Jeremy Accardo is perhaps the biggest question mark in the 2010 Jays bullpen and will be pushed by Jesse Carlson from triple A Las Vegas. Ever since coming to Toronto in a deal for Vinny Chulk, Accardo hasn't really panned out as a Blue Jay.
Despite being a relatively hard thrower and having promise as the future closer, Accardo has only registered one good season with the Jays, saving 30 games in 35 opportunities. Since than Accardo has seen limited time with the Blue Jays, only pitching 25 innings last season and only 12 the year before.
Accardo has made the team out of camp and with only one left hander, Scott Downs, that must mean that Gaston, Walton, and the rest of the coaching staff believe Accardo is ready for a larger chunk of innings. If Accardo falters as he has in the past, Carlson will take his position in the bullpen.
Look for Accardo to make a surprisingly strong bid to be the seventh inning man for Gaston, especially if either Frasor, Downs or Gregg pitch poorly.
Shawn Camp has shown that he can eat up a large amount of innings for the Blue Jays, taking 79 last season. Camp has also maintained a 2:1 strikeout to walk ratio for his career and is an excellent fall back plan for Gaston. However, he is also susceptible to pressure from Carlson. With his lowest ERA and highest amount of innings pitched coming last season, he will not be the first pitcher sent down.
Camp bodes well for the Blue Jays' bullpen as he also shown that he can pitch more than just one inning at a time. This will come in handy with a young starting staff and the threat of more early game Rogers' phone calls to the bullpen.
Camp will be only one of many answering those calls this season.
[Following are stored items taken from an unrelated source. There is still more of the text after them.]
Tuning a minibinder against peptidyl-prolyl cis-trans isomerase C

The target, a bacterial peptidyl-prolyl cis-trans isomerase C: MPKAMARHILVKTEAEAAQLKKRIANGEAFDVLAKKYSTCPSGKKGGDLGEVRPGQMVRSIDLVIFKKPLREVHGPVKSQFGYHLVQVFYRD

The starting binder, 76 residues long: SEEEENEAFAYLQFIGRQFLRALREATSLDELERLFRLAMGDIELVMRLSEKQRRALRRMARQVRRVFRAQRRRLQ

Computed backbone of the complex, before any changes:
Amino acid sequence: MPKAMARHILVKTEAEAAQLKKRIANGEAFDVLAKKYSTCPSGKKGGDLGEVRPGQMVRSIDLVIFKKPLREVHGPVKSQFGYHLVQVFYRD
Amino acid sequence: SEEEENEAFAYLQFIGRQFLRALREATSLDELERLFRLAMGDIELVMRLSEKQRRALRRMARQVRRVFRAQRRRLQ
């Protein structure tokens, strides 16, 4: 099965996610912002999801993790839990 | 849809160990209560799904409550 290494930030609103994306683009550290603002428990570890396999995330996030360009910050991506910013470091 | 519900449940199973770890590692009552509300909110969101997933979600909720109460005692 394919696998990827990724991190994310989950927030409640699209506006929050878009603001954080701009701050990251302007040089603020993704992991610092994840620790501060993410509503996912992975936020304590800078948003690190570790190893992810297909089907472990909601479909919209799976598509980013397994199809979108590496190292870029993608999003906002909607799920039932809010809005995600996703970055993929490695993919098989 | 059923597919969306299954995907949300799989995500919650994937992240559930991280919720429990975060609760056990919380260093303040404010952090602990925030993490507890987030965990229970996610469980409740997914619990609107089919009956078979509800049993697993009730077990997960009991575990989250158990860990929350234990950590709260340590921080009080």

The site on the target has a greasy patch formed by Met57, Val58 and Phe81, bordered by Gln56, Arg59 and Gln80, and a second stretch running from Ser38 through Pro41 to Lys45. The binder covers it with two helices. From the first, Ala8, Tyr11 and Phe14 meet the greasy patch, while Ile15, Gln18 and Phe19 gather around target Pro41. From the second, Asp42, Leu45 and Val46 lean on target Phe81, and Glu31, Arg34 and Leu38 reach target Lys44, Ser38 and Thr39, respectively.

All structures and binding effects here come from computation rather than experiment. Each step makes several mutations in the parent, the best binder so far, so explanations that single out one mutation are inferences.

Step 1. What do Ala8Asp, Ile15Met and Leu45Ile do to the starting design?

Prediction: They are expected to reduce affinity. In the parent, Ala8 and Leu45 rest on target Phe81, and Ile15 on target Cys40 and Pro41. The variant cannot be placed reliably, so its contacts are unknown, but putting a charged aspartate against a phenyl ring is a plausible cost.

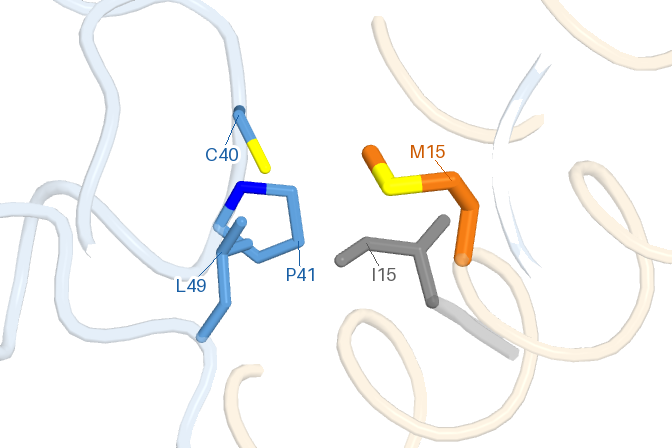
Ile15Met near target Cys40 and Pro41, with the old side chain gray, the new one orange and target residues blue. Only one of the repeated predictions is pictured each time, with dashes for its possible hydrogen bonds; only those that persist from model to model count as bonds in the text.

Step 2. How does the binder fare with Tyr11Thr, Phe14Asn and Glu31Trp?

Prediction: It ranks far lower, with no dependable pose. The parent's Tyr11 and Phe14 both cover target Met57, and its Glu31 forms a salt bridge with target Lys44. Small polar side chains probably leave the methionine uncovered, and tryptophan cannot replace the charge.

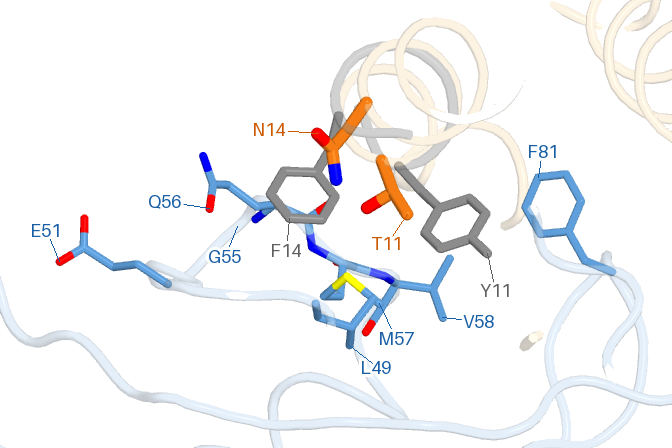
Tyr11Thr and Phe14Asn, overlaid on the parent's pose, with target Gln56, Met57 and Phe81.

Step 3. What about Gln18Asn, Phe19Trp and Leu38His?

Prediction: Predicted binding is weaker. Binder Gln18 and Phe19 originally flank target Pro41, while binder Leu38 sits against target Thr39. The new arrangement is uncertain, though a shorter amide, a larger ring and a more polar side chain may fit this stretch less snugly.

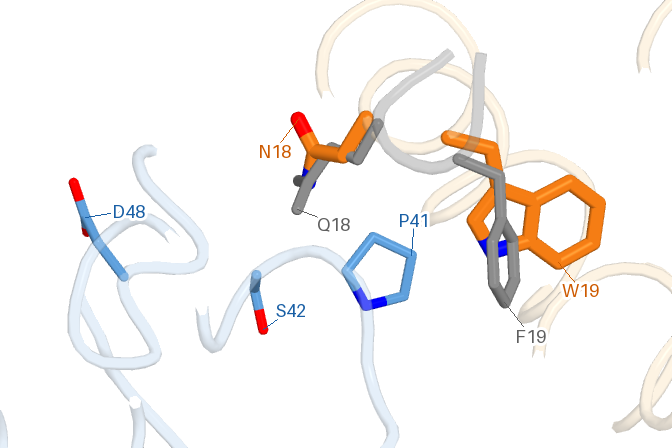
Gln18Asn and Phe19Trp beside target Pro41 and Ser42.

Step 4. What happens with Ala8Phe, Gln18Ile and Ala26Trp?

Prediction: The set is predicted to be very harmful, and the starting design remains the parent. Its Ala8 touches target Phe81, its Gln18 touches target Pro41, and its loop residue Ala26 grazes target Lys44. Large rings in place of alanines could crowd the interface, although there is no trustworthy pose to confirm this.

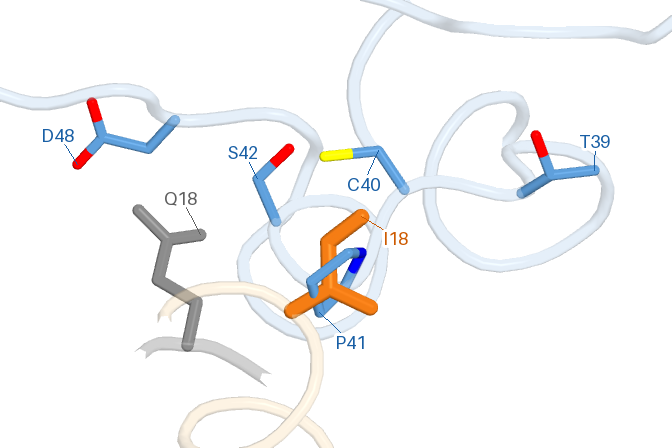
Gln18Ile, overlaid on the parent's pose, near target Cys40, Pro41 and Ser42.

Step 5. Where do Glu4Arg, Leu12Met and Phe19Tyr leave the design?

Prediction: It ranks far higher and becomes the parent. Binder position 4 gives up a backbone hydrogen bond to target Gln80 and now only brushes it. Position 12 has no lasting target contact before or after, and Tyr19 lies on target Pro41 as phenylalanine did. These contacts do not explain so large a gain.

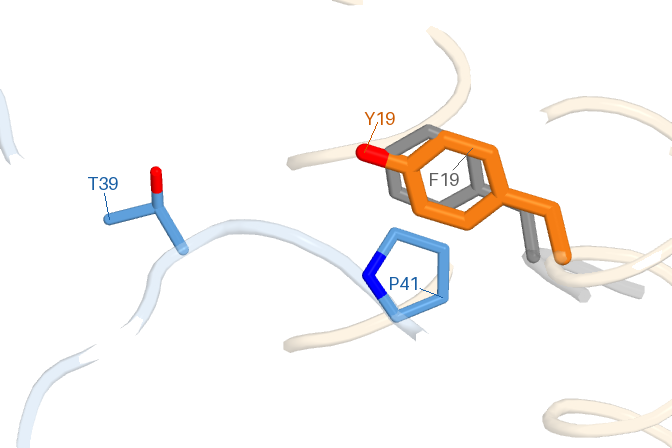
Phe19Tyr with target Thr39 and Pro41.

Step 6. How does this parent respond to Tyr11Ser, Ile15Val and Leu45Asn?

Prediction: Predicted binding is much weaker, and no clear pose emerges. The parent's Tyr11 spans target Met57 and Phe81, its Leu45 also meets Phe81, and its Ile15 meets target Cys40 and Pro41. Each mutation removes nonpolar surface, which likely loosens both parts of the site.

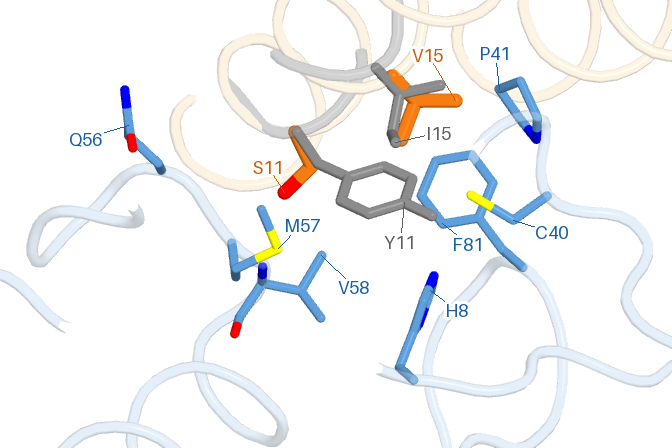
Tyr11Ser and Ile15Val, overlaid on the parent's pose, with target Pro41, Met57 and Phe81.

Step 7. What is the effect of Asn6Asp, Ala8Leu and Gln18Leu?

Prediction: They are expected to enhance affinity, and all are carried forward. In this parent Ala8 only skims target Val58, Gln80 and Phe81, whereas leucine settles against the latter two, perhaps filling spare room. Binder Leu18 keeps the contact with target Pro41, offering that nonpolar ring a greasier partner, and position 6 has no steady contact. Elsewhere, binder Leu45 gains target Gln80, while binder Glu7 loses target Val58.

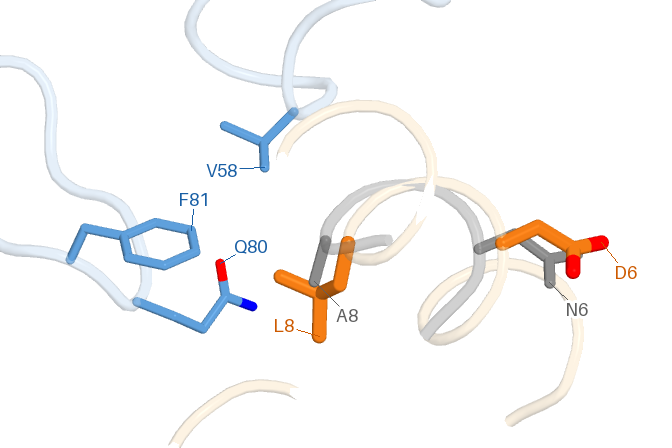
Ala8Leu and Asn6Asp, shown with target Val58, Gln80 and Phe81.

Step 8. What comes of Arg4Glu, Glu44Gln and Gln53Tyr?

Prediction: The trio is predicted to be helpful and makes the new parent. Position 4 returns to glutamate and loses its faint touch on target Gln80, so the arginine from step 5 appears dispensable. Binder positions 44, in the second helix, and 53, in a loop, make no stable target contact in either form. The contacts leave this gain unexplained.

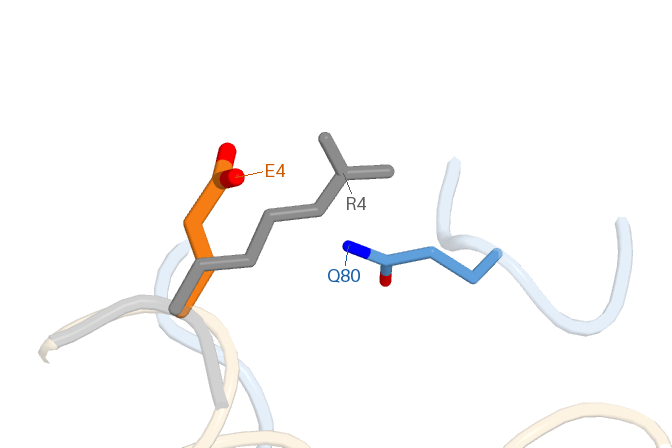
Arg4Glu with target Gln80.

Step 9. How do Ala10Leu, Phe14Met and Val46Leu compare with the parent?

Although many may find the following comments off, I truly believe that Casey Janssen is the key to the strength of the 2010 bullpen for the Blue Jays. Janssen is the only long reliever. He can also see middle relief work if the starting staff becomes more consistent.
With a very young staff, there will be more games in which the bullpen is called on during the second, third, fourth, and fifth innings. Casey Janssen will be needed to bridge the gap from these early innings to the mid/later innings where Valdez and the others can carry the rest.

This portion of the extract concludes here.